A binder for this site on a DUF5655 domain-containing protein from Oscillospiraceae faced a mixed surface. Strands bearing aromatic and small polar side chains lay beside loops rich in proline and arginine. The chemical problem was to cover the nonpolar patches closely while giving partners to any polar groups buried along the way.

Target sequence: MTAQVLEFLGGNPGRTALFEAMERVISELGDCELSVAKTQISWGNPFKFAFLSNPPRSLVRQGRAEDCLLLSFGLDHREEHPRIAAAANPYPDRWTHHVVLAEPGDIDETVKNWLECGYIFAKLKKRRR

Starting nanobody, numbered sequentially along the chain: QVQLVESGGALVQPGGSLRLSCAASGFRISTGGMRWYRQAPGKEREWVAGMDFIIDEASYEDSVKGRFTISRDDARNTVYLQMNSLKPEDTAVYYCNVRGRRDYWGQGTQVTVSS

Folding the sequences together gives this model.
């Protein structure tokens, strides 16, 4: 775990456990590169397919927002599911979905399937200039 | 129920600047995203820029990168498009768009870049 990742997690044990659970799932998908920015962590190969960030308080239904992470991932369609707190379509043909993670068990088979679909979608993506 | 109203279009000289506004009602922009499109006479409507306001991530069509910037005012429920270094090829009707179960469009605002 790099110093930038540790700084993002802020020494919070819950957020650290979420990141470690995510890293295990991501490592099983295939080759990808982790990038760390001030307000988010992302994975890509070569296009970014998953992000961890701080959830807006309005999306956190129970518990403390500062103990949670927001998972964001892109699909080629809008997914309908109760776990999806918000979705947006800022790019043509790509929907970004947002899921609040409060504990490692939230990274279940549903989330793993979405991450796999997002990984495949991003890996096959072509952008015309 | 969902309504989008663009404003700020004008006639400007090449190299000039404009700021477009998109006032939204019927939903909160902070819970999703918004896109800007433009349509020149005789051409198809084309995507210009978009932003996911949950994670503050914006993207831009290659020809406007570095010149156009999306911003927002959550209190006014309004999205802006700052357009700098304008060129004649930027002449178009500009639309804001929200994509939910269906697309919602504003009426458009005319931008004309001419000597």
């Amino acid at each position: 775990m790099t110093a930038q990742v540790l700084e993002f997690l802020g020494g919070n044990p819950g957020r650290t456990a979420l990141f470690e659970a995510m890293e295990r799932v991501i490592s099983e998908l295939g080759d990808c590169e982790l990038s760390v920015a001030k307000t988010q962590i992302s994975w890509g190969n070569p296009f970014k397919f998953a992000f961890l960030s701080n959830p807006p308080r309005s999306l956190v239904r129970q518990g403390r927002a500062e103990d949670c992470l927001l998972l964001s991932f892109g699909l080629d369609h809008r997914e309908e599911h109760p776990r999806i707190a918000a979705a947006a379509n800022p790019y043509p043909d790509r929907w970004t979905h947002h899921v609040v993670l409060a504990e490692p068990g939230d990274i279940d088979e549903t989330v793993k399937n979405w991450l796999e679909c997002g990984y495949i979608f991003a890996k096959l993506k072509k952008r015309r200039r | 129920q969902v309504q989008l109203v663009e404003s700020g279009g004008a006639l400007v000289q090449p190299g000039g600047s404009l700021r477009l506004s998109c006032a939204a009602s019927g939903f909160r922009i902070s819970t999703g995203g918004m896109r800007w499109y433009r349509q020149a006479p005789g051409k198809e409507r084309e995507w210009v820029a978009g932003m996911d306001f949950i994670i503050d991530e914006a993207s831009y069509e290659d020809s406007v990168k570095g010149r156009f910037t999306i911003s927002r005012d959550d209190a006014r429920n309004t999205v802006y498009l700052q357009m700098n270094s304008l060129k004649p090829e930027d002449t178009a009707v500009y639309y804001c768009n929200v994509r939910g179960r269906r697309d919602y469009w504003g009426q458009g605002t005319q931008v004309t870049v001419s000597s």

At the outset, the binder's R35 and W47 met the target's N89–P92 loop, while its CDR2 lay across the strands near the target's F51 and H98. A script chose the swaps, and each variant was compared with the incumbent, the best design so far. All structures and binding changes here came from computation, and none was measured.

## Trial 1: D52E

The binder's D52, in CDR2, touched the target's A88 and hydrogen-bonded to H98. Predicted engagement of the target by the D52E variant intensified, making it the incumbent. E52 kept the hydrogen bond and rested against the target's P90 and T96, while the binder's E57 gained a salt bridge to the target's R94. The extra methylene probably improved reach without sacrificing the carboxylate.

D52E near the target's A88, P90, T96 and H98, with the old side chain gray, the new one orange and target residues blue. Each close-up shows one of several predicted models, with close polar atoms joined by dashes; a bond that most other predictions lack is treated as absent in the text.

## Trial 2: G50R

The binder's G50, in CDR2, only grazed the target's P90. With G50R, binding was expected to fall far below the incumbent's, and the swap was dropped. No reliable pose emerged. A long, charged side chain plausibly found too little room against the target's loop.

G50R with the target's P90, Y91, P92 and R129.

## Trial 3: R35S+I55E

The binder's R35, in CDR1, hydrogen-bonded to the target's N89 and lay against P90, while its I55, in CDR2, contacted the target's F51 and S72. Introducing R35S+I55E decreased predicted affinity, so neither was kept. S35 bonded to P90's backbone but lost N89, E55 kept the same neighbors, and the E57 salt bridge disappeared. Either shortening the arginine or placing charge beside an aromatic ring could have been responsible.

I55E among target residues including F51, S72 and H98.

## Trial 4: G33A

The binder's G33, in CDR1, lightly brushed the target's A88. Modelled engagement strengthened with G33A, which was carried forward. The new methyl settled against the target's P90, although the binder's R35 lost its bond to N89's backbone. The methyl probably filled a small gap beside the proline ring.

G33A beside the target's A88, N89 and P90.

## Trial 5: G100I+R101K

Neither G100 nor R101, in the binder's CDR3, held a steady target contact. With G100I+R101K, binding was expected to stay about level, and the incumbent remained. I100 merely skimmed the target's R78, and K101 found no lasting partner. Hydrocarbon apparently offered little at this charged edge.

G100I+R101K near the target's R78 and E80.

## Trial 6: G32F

> PROBLEM STATEMENT
From the first line of the data above through the line containing "Folding the sequences", repeat each line exactly, and add nothing.

> WRITTEN RESPONSE
A binder for this site on a DUF5655 domain-containing protein from Oscillospiraceae faced a mixed surface. Strands bearing aromatic and small polar side chains lay beside loops rich in proline and arginine. The chemical problem was to cover the nonpolar patches closely while giving partners to any polar groups buried along the way.

Target sequence: MTAQVLEFLGGNPGRTALFEAMERVISELGDCELSVAKTQISWGNPFKFAFLSNPPRSLVRQGRAEDCLLLSFGLDHREEHPRIAAAANPYPDRWTHHVVLAEPGDIDETVKNWLECGYIFAKLKKRRR

Starting nanobody, numbered sequentially along the chain: QVQLVESGGALVQPGGSLRLSCAASGFRISTGGMRWYRQAPGKEREWVAGMDFIIDEASYEDSVKGRFTISRDDARNTVYLQMNSLKPEDTAVYYCNVRGRRDYWGQGTQVTVSS

Folding the sequences together gives this model.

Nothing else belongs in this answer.